::: Recorded information :::

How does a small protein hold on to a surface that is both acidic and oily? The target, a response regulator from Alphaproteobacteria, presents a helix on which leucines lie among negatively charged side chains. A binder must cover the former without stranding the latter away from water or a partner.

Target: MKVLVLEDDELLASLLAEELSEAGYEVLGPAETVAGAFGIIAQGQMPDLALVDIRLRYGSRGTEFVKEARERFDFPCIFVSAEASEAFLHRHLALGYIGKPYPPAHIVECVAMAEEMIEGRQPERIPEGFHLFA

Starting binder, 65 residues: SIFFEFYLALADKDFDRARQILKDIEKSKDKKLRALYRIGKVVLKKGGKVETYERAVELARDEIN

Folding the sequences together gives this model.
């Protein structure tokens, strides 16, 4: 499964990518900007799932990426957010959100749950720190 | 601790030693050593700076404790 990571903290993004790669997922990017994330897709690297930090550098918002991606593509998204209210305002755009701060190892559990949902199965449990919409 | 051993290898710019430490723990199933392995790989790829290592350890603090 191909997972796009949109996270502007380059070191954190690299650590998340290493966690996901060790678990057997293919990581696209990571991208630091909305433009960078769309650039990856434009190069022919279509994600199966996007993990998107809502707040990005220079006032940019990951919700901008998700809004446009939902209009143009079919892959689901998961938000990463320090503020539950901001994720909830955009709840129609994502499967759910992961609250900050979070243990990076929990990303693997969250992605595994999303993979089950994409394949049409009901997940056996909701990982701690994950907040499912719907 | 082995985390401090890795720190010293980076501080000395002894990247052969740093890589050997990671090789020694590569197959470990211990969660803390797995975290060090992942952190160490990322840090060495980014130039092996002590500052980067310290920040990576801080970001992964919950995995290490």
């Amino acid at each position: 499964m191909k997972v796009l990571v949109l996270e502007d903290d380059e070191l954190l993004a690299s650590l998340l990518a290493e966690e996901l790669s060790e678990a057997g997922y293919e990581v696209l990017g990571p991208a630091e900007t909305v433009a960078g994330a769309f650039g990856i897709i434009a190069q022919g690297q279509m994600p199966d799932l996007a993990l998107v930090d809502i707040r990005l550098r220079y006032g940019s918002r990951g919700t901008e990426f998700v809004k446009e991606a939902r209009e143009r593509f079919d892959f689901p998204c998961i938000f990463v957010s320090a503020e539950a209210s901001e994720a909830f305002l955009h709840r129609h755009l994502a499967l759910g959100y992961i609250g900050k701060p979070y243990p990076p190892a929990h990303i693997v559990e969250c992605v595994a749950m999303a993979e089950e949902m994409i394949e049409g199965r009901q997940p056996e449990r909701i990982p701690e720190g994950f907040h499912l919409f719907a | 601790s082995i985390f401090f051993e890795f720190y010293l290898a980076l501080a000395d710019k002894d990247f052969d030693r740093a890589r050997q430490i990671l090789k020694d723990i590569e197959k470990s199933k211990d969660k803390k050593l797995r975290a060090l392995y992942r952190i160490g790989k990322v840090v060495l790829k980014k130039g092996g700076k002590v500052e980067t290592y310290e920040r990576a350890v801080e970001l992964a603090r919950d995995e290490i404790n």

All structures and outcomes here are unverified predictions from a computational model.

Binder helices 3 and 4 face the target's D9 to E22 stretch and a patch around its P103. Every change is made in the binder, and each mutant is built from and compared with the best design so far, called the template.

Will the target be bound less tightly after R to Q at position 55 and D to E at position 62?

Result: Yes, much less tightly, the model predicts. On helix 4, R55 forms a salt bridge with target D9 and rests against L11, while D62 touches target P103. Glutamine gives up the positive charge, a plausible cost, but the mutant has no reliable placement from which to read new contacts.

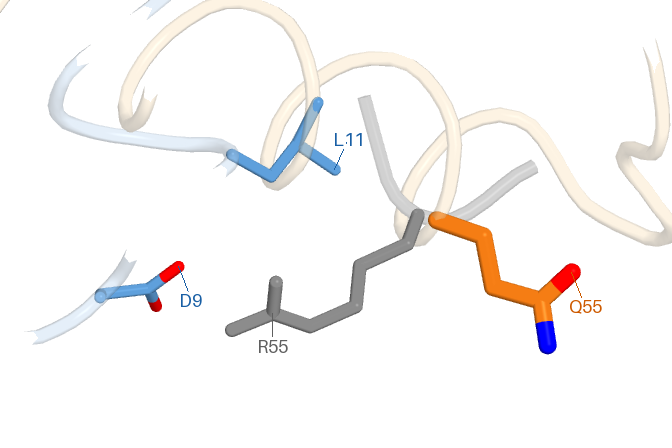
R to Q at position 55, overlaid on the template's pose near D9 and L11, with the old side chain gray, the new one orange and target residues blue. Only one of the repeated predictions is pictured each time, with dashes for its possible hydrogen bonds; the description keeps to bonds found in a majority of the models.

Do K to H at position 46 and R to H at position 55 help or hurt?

:::

> What the exercise asks
Give back the records above exactly, limited to the lines between the one holding "Will the target" and the one holding "Result: Yes, much", inclusive.

> Written solution
Will the target be bound less tightly after R to Q at position 55 and D to E at position 62?

Result: Yes, much less tightly, the model predicts. On helix 4, R55 forms a salt bridge with target D9 and rests against L11, while D62 touches target P103. Glutamine gives up the positive charge, a plausible cost, but the mutant has no reliable placement from which to read new contacts.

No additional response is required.